Goal of the exercise: Return only the lines of the data below from the line with "Trial 4. Problem: What" up to and including the line with "L11R, laid onto", exactly as written, with the pictures omitted.

Stored data:
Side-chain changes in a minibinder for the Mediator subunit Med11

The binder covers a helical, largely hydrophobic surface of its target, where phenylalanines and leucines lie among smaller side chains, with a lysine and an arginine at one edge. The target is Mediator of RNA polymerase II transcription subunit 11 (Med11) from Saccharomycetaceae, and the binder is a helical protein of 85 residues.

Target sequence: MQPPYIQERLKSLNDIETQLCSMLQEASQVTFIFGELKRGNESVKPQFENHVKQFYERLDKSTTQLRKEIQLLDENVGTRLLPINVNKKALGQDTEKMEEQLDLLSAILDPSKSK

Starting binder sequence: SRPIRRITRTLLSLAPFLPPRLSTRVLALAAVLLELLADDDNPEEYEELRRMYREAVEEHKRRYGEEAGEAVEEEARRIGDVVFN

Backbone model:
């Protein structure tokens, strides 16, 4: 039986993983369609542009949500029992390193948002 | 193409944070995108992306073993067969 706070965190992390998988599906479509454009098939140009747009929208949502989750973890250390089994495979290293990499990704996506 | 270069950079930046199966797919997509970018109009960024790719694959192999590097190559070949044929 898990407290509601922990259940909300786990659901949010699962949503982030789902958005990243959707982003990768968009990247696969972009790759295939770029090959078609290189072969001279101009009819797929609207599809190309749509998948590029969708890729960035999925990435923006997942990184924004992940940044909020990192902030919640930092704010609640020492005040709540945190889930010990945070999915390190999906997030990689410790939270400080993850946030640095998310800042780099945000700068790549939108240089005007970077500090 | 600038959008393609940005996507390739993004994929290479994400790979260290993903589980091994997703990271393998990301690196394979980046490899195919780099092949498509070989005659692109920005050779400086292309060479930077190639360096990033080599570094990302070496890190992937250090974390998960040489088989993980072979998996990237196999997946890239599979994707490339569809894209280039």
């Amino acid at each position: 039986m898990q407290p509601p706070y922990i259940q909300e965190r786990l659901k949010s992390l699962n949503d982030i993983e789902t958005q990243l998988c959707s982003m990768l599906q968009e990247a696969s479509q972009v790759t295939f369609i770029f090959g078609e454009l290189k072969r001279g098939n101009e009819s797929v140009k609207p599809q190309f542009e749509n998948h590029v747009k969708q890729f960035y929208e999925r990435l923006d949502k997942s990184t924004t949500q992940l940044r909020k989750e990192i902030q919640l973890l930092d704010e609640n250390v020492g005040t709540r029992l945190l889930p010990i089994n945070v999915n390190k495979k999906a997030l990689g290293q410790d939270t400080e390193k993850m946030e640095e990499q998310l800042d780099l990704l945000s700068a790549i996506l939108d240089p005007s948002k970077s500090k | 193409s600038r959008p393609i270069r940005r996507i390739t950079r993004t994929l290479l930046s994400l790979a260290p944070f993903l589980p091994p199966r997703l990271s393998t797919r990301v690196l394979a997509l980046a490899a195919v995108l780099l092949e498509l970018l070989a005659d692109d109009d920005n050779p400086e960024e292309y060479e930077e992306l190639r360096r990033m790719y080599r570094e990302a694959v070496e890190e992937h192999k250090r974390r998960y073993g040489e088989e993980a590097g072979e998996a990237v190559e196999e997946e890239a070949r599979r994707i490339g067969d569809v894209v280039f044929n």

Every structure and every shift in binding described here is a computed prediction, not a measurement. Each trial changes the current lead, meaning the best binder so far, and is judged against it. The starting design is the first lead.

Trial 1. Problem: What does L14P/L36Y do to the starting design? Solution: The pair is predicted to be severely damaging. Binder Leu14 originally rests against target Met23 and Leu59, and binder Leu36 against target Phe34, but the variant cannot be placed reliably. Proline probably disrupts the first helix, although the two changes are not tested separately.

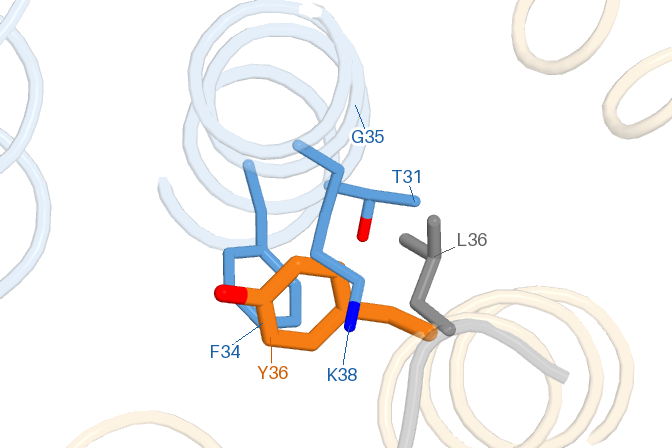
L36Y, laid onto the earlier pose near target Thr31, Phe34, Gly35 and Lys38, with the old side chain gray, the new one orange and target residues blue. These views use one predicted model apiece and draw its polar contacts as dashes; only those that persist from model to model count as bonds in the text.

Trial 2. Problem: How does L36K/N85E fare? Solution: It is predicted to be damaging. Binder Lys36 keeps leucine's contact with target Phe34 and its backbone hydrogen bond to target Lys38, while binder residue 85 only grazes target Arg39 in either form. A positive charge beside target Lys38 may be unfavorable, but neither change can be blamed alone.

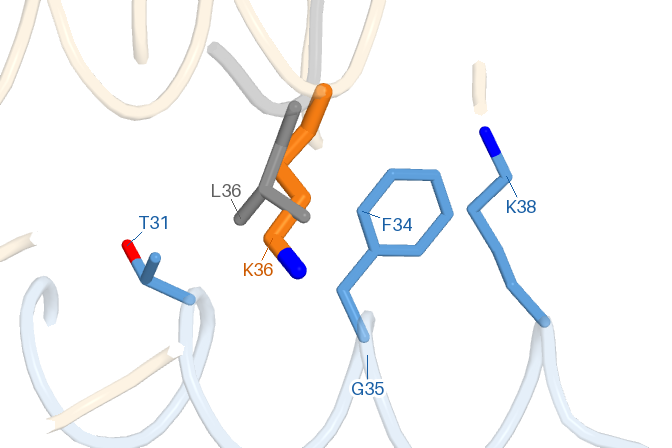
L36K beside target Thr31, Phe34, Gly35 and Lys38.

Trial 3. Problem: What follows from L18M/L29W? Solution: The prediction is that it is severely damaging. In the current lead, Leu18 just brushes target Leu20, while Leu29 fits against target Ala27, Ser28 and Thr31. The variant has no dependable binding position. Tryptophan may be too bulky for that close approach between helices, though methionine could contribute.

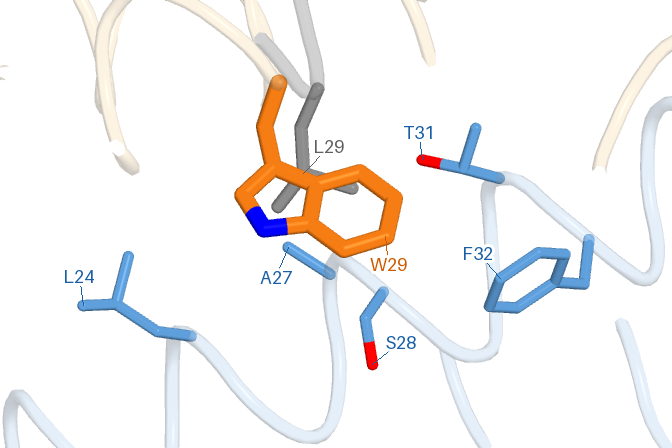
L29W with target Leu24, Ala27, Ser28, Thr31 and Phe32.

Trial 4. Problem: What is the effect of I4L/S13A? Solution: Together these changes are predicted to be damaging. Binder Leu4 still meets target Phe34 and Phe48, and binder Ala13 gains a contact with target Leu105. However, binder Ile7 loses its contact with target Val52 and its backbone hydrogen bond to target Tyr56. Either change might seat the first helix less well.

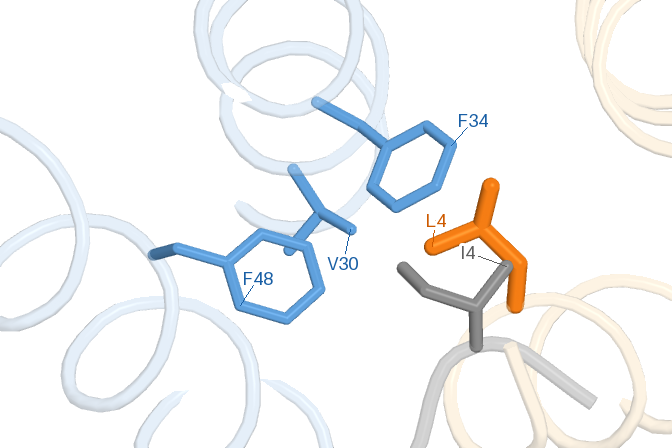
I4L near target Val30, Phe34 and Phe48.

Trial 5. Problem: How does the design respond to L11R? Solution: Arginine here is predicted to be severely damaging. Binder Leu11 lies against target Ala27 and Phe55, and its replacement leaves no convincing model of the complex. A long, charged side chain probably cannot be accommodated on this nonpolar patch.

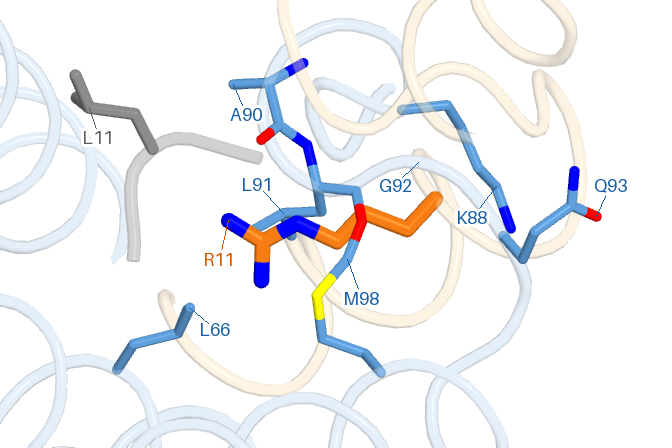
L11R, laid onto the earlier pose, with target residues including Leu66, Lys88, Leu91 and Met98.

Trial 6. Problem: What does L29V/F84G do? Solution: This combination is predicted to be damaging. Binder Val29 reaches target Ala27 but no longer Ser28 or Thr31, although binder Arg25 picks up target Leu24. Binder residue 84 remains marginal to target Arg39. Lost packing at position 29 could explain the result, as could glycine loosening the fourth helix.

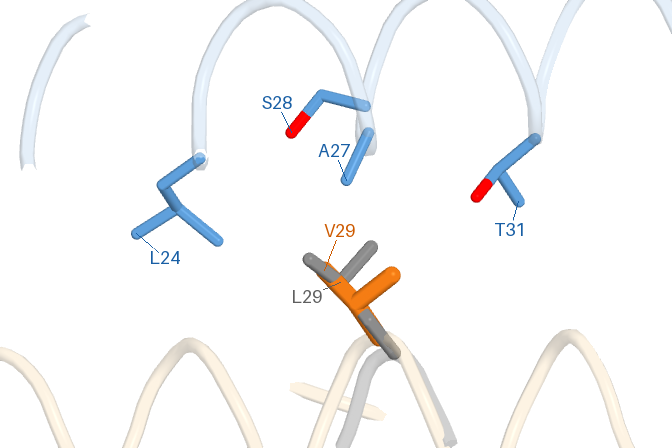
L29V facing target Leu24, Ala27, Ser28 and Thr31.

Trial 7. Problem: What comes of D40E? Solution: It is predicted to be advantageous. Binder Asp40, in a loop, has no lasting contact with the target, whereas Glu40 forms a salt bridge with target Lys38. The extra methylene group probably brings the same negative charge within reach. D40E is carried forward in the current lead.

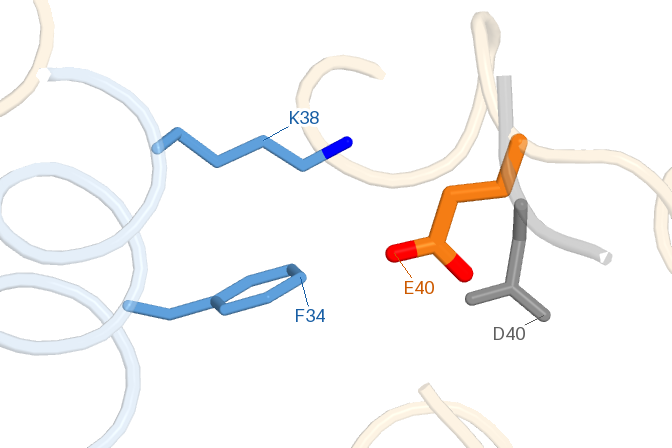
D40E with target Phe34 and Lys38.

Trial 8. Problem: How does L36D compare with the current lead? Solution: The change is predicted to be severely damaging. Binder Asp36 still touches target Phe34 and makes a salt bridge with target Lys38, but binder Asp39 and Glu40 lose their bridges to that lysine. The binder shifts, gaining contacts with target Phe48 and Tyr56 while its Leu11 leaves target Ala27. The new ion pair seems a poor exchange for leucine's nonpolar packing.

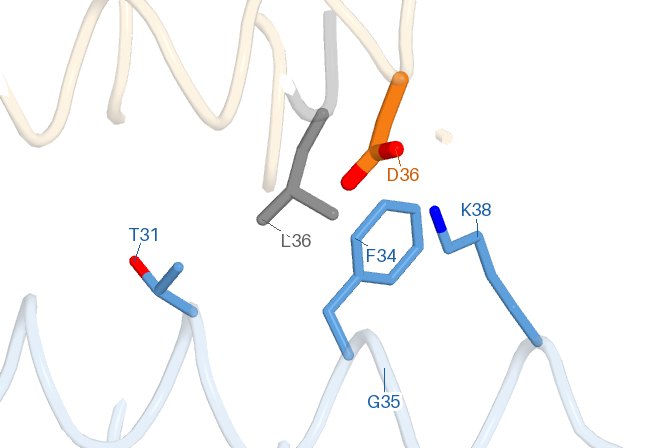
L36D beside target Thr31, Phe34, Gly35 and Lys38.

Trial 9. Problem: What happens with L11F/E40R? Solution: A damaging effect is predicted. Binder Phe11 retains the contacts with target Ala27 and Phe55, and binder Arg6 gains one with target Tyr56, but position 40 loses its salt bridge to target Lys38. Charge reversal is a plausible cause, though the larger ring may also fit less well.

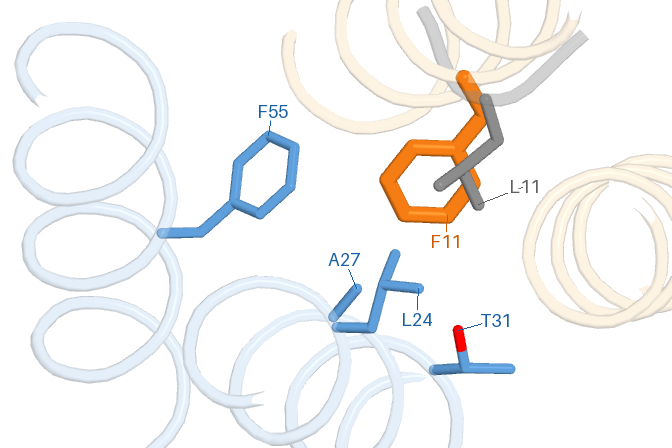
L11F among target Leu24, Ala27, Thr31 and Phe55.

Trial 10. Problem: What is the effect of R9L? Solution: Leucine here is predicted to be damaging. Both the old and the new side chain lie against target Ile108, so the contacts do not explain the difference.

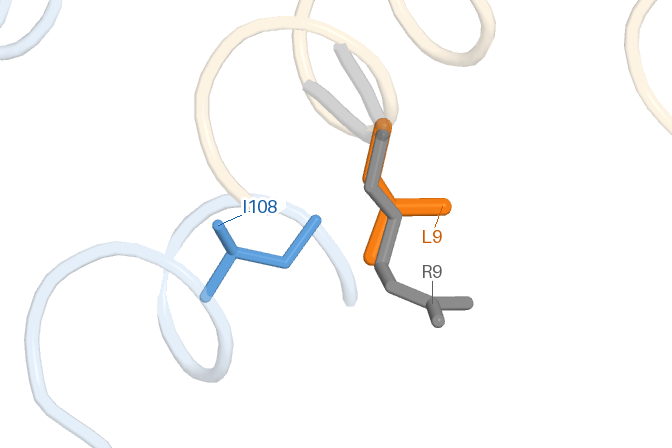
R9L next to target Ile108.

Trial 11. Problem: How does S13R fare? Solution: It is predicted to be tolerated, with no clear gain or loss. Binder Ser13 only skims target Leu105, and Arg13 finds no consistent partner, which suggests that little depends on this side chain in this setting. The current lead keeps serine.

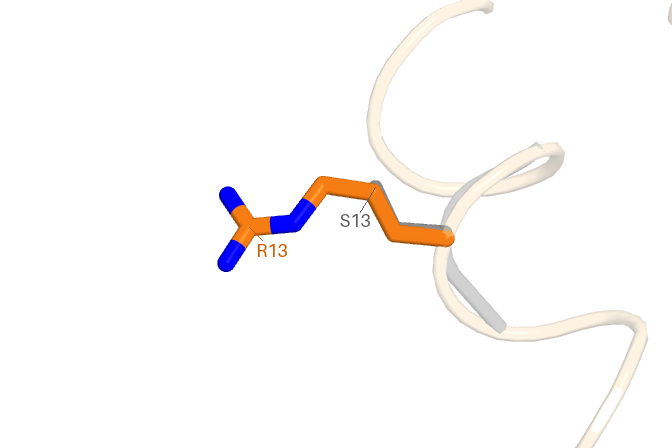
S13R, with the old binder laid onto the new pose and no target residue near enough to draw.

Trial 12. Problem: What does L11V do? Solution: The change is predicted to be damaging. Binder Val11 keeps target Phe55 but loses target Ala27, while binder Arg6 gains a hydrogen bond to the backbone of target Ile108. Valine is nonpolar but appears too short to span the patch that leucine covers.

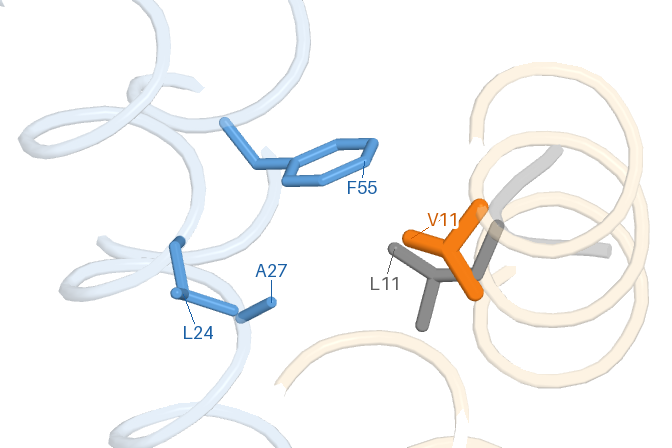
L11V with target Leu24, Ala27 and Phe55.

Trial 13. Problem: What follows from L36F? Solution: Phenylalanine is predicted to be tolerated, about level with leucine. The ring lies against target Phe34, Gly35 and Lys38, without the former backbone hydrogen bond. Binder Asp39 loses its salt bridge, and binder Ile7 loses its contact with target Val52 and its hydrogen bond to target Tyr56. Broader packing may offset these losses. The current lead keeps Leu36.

Finished exercise:
Trial 4. Problem: What is the effect of I4L/S13A? Solution: Together these changes are predicted to be damaging. Binder Leu4 still meets target Phe34 and Phe48, and binder Ala13 gains a contact with target Leu105. However, binder Ile7 loses its contact with target Val52 and its backbone hydrogen bond to target Tyr56. Either change might seat the first helix less well.

I4L near target Val30, Phe34 and Phe48.

Trial 5. Problem: How does the design respond to L11R? Solution: Arginine here is predicted to be severely damaging. Binder Leu11 lies against target Ala27 and Phe55, and its replacement leaves no convincing model of the complex. A long, charged side chain probably cannot be accommodated on this nonpolar patch.

L11R, laid onto the earlier pose, with target residues including Leu66, Lys88, Leu91 and Met98.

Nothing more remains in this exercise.